YOUR OBJECTIVE
Beginning with the first line of the material, set down each line exactly as written, up to and including the line with "The starting nanobody, numbered".

>>

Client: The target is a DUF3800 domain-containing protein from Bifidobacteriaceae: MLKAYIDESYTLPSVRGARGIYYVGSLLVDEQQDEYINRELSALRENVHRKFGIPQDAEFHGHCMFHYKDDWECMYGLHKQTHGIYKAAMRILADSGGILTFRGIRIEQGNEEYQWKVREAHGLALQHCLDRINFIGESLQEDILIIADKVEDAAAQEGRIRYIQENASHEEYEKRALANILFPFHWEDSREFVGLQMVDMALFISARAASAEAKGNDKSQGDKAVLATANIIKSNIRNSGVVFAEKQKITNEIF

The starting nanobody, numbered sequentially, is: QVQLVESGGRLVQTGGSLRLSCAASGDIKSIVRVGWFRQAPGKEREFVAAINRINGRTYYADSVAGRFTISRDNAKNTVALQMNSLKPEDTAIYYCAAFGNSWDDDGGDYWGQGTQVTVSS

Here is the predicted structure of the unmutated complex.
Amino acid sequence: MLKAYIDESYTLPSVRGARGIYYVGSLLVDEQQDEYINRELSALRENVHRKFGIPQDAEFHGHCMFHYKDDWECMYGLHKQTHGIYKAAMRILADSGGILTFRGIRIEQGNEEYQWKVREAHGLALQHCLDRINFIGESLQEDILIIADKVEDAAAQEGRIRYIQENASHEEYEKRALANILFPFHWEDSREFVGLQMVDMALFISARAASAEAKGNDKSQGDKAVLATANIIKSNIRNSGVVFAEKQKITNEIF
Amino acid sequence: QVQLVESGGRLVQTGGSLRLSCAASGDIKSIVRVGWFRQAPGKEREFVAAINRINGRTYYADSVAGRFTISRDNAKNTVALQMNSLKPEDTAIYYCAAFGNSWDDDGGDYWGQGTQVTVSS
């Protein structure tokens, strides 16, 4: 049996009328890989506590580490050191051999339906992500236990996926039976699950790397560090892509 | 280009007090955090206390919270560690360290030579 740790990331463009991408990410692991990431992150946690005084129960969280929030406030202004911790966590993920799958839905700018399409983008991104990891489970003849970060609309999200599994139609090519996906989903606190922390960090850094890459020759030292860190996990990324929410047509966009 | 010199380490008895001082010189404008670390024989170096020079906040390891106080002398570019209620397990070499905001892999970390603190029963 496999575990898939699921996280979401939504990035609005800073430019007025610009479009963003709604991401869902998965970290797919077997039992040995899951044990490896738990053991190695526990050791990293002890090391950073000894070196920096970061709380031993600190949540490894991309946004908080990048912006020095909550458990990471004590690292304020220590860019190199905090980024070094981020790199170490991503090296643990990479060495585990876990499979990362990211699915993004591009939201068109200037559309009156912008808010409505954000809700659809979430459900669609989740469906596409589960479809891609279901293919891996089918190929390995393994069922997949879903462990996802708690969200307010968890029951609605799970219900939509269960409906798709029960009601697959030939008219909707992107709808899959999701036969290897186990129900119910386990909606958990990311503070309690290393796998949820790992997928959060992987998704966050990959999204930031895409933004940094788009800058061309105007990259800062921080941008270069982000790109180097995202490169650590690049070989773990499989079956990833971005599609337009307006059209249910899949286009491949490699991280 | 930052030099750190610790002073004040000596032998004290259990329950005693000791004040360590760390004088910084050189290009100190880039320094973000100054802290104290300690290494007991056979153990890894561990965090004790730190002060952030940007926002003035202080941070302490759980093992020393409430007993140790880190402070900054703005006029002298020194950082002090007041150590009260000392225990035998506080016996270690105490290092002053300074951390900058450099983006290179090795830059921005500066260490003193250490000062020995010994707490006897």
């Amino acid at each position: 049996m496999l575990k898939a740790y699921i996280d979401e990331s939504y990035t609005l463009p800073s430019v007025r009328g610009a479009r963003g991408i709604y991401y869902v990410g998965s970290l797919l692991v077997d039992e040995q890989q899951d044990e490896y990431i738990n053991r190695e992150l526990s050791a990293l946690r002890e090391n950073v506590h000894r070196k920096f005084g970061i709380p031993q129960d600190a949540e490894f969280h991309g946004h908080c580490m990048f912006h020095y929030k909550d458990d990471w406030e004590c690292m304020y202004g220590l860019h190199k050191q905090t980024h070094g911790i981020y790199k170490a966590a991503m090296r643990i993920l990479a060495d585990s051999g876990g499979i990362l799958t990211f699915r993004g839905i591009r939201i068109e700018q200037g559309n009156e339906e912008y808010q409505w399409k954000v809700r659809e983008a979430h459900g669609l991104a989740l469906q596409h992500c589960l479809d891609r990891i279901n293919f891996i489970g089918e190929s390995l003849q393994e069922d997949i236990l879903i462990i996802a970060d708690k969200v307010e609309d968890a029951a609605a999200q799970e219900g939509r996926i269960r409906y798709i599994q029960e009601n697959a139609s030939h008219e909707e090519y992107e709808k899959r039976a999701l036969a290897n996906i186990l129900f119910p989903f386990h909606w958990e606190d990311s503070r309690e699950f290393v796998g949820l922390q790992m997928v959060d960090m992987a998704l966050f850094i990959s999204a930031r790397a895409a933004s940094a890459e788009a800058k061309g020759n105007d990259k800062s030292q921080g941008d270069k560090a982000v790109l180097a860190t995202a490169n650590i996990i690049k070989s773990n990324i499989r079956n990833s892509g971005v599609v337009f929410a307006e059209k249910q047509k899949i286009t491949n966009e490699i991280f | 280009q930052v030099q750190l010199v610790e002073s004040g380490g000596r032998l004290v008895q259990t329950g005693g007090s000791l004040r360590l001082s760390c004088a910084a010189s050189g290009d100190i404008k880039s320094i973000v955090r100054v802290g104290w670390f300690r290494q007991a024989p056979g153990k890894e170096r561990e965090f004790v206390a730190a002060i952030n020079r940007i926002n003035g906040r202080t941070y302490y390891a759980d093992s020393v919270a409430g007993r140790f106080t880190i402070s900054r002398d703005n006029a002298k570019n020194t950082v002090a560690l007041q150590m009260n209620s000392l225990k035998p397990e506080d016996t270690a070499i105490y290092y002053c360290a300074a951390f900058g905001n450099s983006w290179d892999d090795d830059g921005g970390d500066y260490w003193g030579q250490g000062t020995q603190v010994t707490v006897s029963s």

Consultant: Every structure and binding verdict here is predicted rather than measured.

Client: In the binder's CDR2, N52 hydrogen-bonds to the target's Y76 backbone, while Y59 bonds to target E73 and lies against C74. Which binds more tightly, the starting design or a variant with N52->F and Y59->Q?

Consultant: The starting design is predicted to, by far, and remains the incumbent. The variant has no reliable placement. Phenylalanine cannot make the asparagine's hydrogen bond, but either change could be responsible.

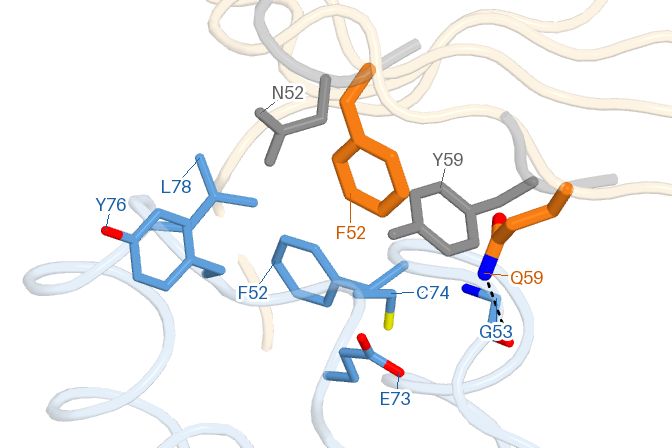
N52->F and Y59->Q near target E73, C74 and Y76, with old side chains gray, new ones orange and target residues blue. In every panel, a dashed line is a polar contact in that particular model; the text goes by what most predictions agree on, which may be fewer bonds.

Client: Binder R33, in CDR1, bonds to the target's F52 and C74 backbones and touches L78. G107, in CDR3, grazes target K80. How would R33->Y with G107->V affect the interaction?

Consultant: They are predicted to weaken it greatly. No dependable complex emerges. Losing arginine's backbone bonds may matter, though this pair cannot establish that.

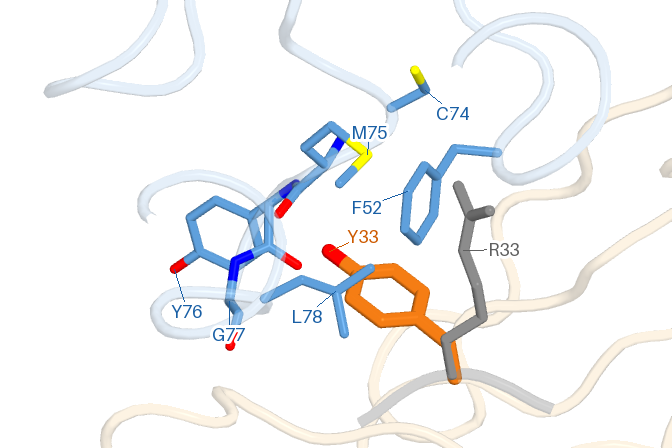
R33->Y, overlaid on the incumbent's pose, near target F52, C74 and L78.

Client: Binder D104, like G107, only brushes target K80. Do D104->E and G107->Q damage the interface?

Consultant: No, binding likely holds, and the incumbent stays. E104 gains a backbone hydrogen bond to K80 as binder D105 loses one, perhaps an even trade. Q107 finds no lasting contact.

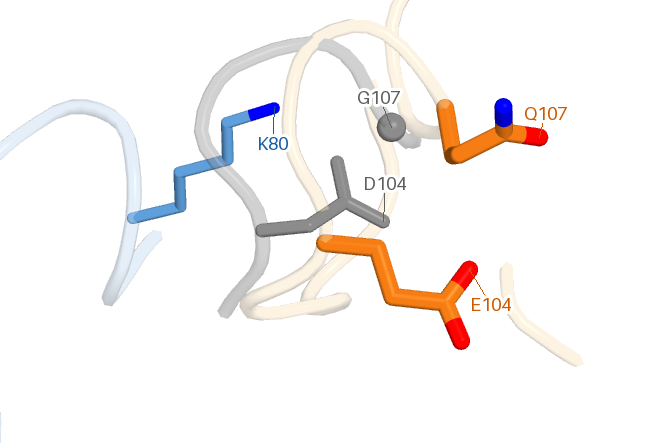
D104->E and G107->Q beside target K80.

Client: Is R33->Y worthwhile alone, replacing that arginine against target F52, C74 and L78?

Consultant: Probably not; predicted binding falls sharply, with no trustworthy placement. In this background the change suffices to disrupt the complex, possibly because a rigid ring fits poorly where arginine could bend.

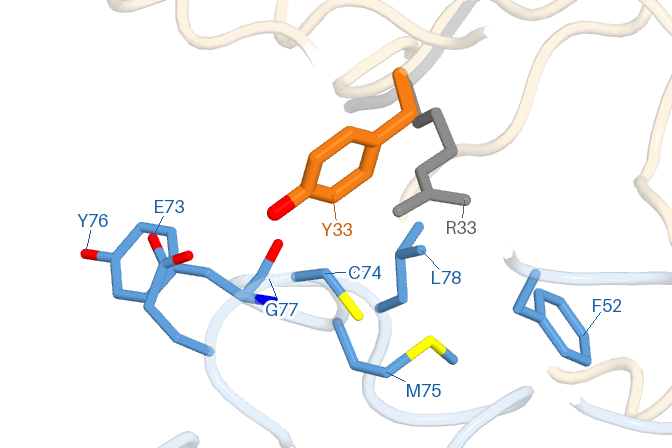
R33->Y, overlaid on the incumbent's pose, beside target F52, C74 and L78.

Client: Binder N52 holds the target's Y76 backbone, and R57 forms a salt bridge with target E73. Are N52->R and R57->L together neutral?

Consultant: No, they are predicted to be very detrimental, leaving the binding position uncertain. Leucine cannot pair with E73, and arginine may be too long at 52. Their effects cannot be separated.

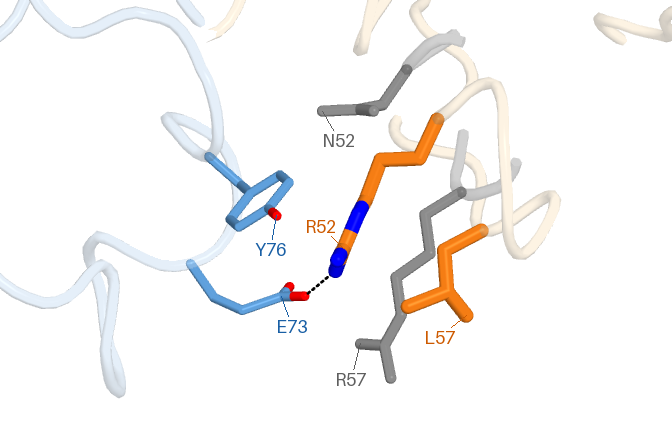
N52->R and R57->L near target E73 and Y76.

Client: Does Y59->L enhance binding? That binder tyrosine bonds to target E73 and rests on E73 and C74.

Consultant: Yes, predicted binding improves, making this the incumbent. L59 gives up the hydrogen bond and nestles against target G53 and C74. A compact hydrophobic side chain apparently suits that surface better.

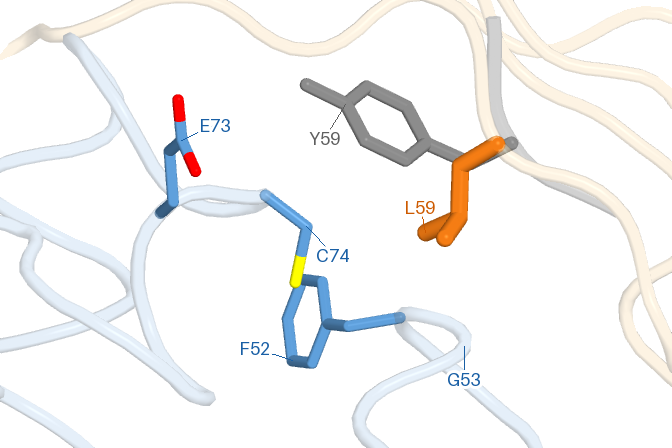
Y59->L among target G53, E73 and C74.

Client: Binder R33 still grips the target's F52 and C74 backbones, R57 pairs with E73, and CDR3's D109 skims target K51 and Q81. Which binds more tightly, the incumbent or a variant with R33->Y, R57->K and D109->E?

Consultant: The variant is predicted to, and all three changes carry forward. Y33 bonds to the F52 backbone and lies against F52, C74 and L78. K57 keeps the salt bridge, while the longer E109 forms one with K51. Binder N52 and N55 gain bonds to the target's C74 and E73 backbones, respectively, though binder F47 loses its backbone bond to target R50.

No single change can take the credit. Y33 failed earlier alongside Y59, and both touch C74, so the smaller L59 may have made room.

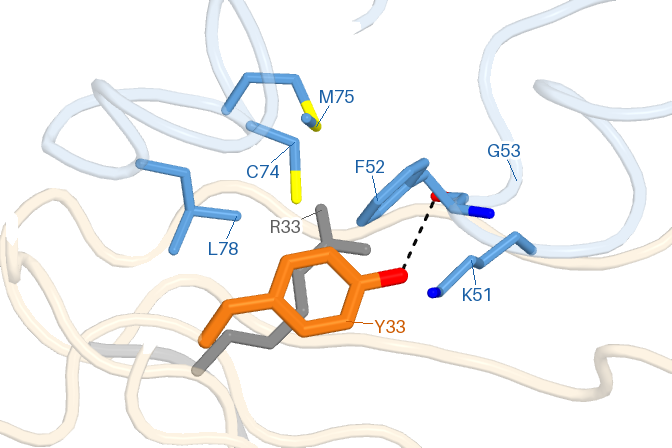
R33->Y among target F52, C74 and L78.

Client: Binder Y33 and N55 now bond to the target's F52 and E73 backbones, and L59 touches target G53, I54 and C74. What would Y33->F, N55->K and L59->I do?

<<

ANSWER TO THIS PROBLEM
Client: The target is a DUF3800 domain-containing protein from Bifidobacteriaceae: MLKAYIDESYTLPSVRGARGIYYVGSLLVDEQQDEYINRELSALRENVHRKFGIPQDAEFHGHCMFHYKDDWECMYGLHKQTHGIYKAAMRILADSGGILTFRGIRIEQGNEEYQWKVREAHGLALQHCLDRINFIGESLQEDILIIADKVEDAAAQEGRIRYIQENASHEEYEKRALANILFPFHWEDSREFVGLQMVDMALFISARAASAEAKGNDKSQGDKAVLATANIIKSNIRNSGVVFAEKQKITNEIF

The starting nanobody, numbered sequentially, is: QVQLVESGGRLVQTGGSLRLSCAASGDIKSIVRVGWFRQAPGKEREFVAAINRINGRTYYADSVAGRFTISRDNAKNTVALQMNSLKPEDTAIYYCAAFGNSWDDDGGDYWGQGTQVTVSS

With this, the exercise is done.